1930 Dalí kauft sich ein Fischerhäuschen in Port Lligat bei Cadaqués. Zusammen mit seiner Lebensgefährtin und späteren Ehefrau Gala baut er es ständig aus. Premiere von Buñuels Film "Das goldene Zeitalter" (L'Age d'Or) in Paris. Dalí hat dazu den Hauptteil des Drehbuchs geschrieben. Zu den Schauspielern zählt der Dadaist und Surrealist Max Ernst.
1934 Dalí verkauft sein berühmtes Gemälde "Die Beständigkeit der Erinnerung" an eine New Yorker Galerie. Von dort wird es von einem anonymer Käufer erworben. Er schenkt es dem Museum of  Modern Art, wo es heute besichtigt werden kann.

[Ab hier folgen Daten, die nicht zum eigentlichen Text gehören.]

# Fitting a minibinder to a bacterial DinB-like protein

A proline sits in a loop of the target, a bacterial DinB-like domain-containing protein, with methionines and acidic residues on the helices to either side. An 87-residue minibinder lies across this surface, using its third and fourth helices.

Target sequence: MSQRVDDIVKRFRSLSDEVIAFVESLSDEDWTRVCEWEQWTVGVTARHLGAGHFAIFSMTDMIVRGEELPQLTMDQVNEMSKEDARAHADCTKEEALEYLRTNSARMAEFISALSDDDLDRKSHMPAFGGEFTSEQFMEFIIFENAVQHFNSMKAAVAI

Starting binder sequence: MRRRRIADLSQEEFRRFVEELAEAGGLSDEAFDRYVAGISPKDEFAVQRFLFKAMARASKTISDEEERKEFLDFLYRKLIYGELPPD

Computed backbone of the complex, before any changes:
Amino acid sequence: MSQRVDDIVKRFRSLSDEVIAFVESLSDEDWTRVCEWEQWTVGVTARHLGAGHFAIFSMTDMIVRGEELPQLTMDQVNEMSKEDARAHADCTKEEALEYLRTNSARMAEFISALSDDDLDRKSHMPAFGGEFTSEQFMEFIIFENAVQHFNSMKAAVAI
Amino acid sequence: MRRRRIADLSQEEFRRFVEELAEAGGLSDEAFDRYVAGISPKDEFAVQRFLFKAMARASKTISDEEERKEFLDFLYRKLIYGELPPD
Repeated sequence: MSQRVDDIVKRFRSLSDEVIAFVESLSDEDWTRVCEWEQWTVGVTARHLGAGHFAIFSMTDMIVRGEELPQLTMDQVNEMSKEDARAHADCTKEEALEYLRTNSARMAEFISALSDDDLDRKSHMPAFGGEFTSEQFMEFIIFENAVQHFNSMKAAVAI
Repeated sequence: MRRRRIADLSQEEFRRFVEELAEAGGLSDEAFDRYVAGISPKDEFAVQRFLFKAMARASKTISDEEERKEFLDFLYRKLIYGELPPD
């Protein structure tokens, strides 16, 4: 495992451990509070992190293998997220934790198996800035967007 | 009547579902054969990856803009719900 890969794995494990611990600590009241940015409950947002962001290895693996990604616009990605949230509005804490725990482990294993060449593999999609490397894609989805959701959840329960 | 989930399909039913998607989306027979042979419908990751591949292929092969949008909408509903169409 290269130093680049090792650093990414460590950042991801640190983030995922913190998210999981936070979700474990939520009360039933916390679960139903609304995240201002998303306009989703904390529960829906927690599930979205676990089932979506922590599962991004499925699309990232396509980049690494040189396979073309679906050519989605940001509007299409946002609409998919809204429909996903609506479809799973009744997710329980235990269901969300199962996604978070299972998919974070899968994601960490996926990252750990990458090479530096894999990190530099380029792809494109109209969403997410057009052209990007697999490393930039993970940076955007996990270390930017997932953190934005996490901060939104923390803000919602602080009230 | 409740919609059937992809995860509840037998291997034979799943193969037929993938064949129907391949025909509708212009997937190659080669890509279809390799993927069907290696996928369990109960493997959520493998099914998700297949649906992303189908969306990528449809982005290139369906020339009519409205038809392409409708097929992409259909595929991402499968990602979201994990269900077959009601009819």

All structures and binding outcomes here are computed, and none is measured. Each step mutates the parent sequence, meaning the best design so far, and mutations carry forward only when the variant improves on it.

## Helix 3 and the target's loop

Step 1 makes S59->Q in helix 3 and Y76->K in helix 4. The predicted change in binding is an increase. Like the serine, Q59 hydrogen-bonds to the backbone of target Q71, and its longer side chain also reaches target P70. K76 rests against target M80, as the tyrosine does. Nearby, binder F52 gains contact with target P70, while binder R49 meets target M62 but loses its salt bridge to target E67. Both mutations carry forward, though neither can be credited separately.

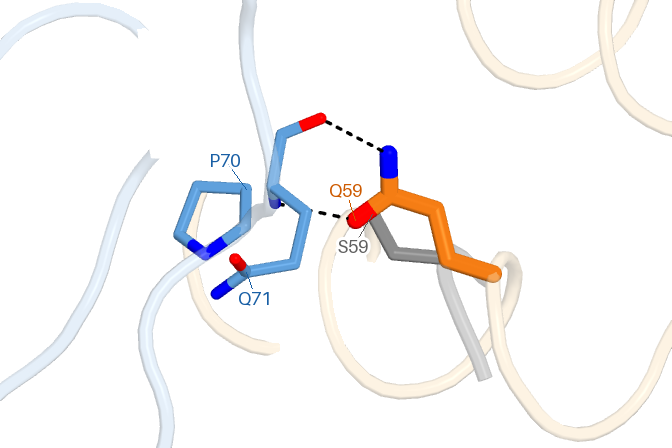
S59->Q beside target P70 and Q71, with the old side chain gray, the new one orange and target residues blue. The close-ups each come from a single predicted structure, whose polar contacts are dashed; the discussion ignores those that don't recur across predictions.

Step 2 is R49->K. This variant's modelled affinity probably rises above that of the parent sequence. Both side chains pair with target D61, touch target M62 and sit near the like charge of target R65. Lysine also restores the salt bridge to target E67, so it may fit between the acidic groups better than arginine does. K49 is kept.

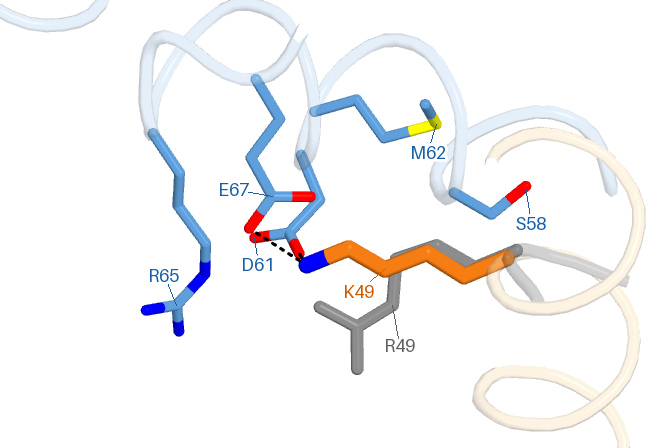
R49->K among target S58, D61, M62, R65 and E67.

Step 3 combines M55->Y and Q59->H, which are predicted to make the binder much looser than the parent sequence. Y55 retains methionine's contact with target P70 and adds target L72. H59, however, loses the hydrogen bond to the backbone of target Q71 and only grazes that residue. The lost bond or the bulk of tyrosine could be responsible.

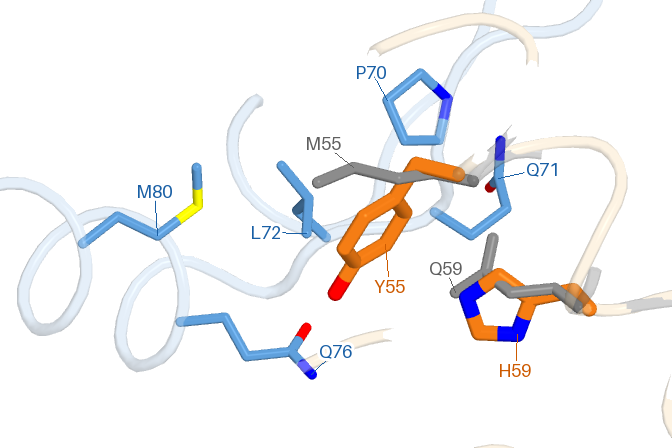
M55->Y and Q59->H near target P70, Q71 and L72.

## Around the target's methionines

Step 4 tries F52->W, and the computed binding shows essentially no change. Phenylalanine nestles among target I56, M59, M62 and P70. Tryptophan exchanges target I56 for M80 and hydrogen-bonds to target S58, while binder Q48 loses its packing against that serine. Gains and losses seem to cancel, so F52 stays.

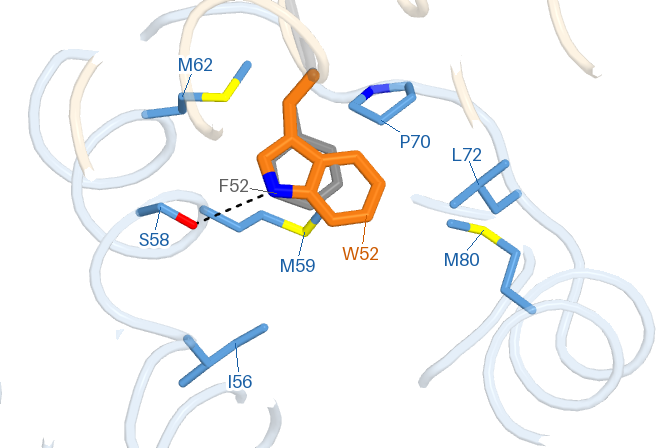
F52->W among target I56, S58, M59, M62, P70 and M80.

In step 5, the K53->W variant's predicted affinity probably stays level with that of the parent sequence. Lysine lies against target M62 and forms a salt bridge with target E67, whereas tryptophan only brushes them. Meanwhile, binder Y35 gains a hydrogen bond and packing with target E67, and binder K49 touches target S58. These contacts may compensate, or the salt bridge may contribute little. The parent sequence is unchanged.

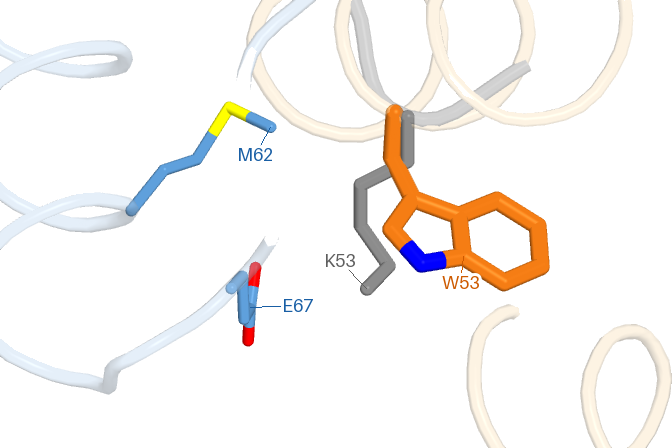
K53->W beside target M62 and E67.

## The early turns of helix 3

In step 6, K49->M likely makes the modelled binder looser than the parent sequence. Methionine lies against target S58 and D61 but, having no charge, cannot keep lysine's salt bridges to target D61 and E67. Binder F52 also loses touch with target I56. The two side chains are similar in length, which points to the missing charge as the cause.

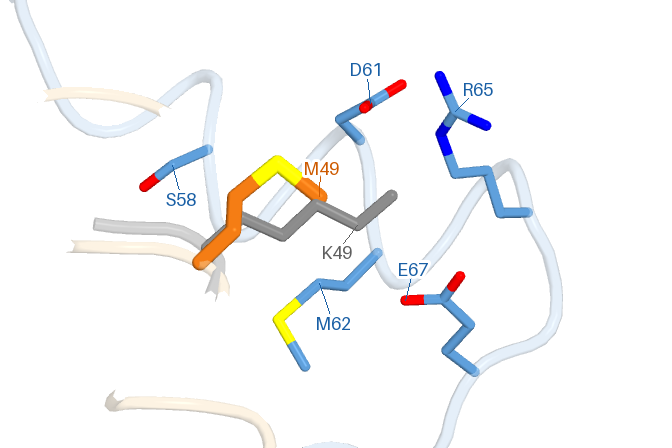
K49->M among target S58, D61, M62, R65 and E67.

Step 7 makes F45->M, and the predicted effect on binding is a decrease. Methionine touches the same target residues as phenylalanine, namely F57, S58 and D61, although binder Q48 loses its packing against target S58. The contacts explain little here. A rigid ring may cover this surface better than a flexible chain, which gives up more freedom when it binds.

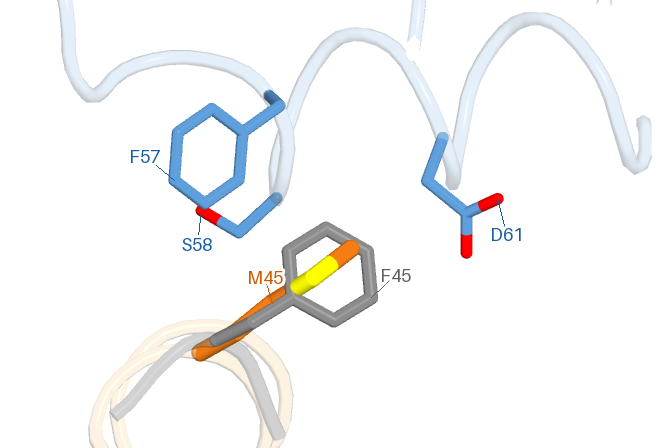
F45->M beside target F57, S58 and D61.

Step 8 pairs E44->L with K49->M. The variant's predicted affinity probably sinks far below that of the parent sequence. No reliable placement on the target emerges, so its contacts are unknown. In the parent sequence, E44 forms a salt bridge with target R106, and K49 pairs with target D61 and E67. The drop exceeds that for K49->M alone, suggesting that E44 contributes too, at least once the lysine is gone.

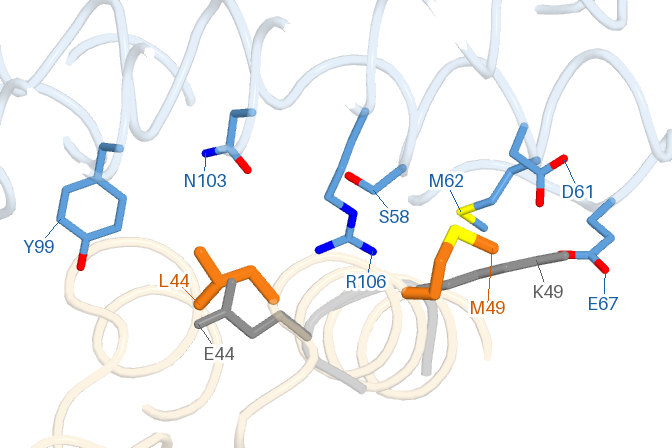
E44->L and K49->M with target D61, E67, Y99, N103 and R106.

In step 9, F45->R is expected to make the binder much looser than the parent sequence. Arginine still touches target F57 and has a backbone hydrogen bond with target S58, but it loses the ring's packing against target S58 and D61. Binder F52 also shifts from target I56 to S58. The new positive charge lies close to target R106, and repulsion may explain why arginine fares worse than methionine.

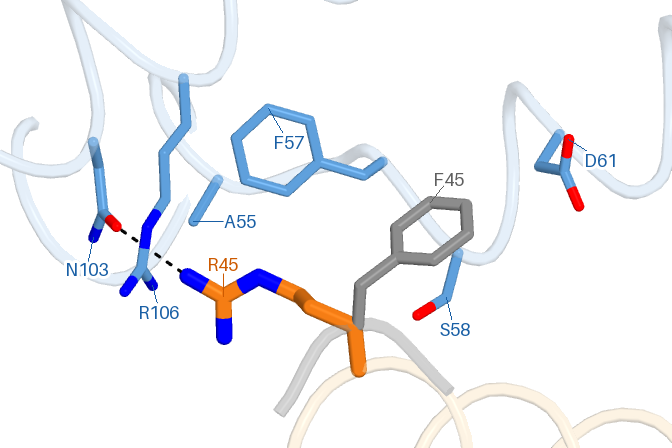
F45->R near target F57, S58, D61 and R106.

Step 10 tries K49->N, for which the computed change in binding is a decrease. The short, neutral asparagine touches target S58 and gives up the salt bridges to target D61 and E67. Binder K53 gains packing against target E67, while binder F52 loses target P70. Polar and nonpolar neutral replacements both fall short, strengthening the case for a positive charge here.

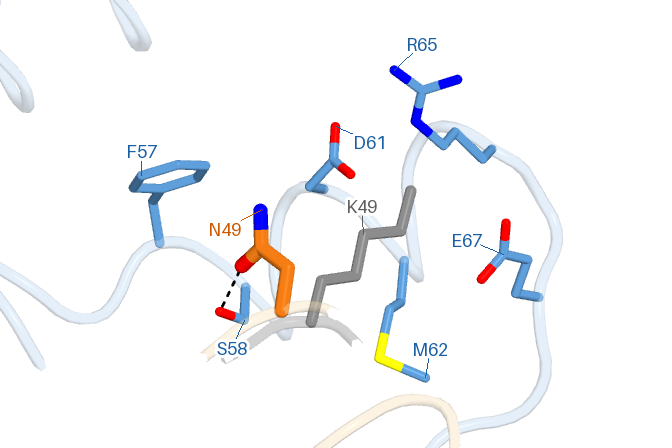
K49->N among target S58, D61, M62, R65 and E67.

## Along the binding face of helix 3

1936-1937 Währen des Spanischen Bürgerkriegs hält sich Dalí in Frankreich, den USA und Italien auf. Als Dalí von der Ermordung seines Freundes García Lorca erfährt, fällt er in Depressionen. Doch im Gegensatz zu Picasso distanziert sich Dalì wenig vom Nationalsozialismus und dem Regime des spanischen Diktators Franco. Krieg hält Dalí für ein wiederkehrendes, menschlich unausweichliches Schicksal. 
1938 Besuch bei Sigmund Freud. Der Wiener Psychoanalytiker war vor den Nationalsozialisten nach London geflohen.

Dalí in den USA

1941-1947 Dalí lebt in den USA.
Er arbeitet auch an Bühnenbildern und Filmkulissen, beispielsweise für Alfred Hitchcocks "Spellbound" (Ich kämpfe um dich). Im diesem Film mit Ingrid Bergmann und Gregory Peck in der Hauptrolle wird ein Kriminalfall mit Unterstützung der Traumdeutung gelöst. In New York begegnet Dalí dem Geschäftsmann und Kunstsammler Albert Reynolds Morse. Morse erwirbt im Laufe seines Lebens zahlreiche Kunstwerke Dalís und gründet 1982 das Salvador Dalí Museum in St.Petersburg, im US-Bundesstaat Florida.
1948 Rückkehr nach Europa. Dalí lebt wieder in Port Lligat.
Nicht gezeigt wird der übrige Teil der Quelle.